Metabolic alkalosis decreases bone calcium efflux by stimulating the osteoblasts and suppressing the osteoclasts (Bushinsky 1996). Alkalosis may alter the function of both the osteoblasts and the osteoclasts to a similar degree or it may modify the function of one cell type which then alters the function of the other. These mechanisms are not yet clear.
Alkalosis causes a decrease in the release of osteoclastic enzyme beta-glucuronidase, which has an important role in the bone resorption (Bushinsky 1996). Also, the osteoblastic collagen synthesis is induced. The genes important for the osteoblastic function have been found to react in metabolic alkalosis. In vitro, the osteoblastic early response gene egr-1 and RNA for the type 1 collagen are stimulated resulting in induction of the odontoblast collagen synthesis (Frick et al. 1997). There is an inverse correlation between the effects of metabolic alkalosis on osteoclastic enzyme release and osteoblastic collagen synthesis (Bushinsky 1996).
In the process of resorption, the osteoclasts secrete protons between themselves and the bone mineral. To prevent intracellular alkalinity, the osteoclasts must excrete the bicarbonate generated for every hydrogen ion secreted. In metabolic alkalosis, the increased concentration of the bicarbonate in the extracellular fluid may suppress the osteoclastic hydrogen ion secretion. (Bushinsky 1996)

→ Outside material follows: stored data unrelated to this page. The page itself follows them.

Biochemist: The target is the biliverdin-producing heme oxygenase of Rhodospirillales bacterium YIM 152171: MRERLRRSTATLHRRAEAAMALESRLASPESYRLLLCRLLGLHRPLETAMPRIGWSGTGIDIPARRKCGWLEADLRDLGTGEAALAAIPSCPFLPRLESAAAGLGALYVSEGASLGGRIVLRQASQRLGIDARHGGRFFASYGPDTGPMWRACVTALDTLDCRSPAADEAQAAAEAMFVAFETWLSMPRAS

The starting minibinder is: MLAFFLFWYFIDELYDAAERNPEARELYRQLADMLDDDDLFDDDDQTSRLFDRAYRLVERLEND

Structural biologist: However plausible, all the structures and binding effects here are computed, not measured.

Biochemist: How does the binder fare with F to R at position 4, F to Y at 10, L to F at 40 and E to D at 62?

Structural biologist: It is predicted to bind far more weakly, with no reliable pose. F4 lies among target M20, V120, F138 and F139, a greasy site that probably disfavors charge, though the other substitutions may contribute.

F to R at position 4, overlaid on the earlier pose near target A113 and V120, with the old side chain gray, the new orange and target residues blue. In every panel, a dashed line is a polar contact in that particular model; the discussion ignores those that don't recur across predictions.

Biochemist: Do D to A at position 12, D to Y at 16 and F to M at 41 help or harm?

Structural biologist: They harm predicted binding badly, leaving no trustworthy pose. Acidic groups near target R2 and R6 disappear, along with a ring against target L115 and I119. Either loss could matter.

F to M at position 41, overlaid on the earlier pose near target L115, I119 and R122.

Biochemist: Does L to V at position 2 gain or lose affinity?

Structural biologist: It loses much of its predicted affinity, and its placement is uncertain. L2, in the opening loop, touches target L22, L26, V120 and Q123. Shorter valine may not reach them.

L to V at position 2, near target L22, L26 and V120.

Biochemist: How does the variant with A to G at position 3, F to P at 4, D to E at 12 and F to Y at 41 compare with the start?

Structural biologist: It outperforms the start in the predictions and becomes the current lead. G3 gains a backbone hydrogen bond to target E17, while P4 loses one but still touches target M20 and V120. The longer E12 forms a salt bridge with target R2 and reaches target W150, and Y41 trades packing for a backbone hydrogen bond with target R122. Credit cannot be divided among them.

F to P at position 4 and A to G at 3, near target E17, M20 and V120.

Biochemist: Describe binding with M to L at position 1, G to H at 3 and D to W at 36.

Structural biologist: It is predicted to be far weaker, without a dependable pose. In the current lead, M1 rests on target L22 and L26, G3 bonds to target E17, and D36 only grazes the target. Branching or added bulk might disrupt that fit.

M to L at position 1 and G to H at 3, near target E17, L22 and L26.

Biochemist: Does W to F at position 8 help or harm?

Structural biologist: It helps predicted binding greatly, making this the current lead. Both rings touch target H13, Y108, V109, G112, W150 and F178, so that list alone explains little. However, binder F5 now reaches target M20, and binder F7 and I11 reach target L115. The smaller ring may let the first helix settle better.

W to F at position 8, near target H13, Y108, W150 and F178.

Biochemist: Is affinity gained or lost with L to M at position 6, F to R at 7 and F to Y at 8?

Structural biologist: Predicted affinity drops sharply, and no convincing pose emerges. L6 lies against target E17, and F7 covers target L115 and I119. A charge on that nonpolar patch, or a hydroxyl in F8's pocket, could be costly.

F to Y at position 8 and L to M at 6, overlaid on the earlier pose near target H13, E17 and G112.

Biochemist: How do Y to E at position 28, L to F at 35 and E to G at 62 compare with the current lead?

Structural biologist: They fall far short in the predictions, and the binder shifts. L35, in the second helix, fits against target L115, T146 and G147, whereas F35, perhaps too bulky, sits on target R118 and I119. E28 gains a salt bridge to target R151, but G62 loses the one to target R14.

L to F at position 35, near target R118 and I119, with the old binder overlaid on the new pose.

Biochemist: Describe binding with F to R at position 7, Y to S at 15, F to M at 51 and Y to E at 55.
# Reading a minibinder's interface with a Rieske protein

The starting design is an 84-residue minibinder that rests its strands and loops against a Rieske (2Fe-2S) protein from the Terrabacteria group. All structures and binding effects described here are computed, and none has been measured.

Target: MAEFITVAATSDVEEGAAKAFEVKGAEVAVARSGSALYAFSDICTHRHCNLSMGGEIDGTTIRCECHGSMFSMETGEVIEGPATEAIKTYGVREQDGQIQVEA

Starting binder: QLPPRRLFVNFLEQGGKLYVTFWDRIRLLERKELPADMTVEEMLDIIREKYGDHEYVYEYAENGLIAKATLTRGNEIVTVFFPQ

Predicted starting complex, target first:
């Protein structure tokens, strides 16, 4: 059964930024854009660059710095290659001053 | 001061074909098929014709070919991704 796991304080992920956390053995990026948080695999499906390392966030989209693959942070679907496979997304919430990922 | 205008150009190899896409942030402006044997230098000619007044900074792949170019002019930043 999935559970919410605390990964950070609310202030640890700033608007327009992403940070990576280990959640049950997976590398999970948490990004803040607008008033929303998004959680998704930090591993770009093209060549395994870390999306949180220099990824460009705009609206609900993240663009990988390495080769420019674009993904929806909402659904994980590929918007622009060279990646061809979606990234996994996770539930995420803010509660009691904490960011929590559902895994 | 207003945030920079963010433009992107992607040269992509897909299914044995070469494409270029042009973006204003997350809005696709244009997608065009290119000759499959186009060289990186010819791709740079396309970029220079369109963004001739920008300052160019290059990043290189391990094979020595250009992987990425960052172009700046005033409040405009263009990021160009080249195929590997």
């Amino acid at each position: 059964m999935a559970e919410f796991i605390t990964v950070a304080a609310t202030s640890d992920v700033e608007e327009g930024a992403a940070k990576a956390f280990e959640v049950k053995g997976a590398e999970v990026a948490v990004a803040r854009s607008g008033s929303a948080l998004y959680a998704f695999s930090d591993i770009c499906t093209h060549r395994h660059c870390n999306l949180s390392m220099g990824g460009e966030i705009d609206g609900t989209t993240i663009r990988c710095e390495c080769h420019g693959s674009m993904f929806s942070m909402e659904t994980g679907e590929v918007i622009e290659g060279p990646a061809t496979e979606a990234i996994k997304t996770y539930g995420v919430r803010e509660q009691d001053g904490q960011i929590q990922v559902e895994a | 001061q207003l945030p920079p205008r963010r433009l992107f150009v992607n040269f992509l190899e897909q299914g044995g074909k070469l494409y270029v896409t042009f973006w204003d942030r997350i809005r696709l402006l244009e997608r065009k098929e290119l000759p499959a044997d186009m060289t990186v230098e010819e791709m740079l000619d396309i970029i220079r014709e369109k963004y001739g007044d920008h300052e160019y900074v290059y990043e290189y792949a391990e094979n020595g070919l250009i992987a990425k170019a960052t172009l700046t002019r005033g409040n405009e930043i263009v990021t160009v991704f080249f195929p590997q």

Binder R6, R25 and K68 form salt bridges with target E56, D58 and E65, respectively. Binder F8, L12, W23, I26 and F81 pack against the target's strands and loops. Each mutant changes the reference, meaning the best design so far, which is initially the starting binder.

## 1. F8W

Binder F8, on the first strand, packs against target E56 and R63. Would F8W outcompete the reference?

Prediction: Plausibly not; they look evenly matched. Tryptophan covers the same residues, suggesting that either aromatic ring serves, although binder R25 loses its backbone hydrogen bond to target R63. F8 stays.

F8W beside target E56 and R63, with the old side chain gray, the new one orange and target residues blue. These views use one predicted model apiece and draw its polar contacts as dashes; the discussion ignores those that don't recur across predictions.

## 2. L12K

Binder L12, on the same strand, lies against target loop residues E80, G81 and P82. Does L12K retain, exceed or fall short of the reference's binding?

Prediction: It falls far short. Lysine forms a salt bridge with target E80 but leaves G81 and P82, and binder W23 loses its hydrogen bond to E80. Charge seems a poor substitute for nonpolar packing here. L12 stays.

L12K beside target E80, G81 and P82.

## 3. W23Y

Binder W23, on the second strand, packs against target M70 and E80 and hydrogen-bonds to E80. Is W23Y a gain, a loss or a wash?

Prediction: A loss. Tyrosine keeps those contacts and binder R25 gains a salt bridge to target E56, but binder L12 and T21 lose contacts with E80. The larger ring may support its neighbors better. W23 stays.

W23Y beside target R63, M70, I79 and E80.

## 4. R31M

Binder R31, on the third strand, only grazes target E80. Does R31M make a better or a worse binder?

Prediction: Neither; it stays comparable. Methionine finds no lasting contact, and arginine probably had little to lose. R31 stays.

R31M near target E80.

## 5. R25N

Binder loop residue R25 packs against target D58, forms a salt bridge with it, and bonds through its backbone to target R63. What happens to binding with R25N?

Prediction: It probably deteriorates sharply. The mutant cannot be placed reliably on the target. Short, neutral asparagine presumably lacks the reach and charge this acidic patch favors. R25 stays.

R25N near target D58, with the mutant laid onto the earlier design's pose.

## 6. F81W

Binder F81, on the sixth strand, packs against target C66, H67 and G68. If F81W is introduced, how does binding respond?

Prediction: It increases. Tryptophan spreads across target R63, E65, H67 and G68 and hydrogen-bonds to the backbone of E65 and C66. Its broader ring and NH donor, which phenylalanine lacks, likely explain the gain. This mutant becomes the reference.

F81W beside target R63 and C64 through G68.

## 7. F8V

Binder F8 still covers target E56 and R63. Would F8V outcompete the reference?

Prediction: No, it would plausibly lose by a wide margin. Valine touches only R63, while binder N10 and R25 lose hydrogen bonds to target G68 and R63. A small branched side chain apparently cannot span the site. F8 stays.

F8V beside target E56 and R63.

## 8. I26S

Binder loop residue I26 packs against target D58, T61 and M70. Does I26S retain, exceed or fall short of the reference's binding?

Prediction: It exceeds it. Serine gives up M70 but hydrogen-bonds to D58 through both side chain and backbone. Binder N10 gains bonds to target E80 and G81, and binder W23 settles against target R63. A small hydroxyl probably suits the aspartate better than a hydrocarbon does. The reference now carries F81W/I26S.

If the osteoclastic activity is inhibited by calcitonin, the influx and efflux of calcium are still, although in lesser extent, correlated with the concentration of bicarbonate. This indicates that the alterations in the bicarbonate concentration have also a non-osteoclast-mediated effect on the bone. It remains unknown whether metabolic alkalosis also affects the physicochemical mineral dissolution in addition to its effects on the cell-mediated calcium flux. (Bushinsky 1996)
Data relating to the alkali loads and the respiratory changes are scarce (Green and Kleeman 1991). No reports concerning respiratory alkalosis and the bone seem to have been published.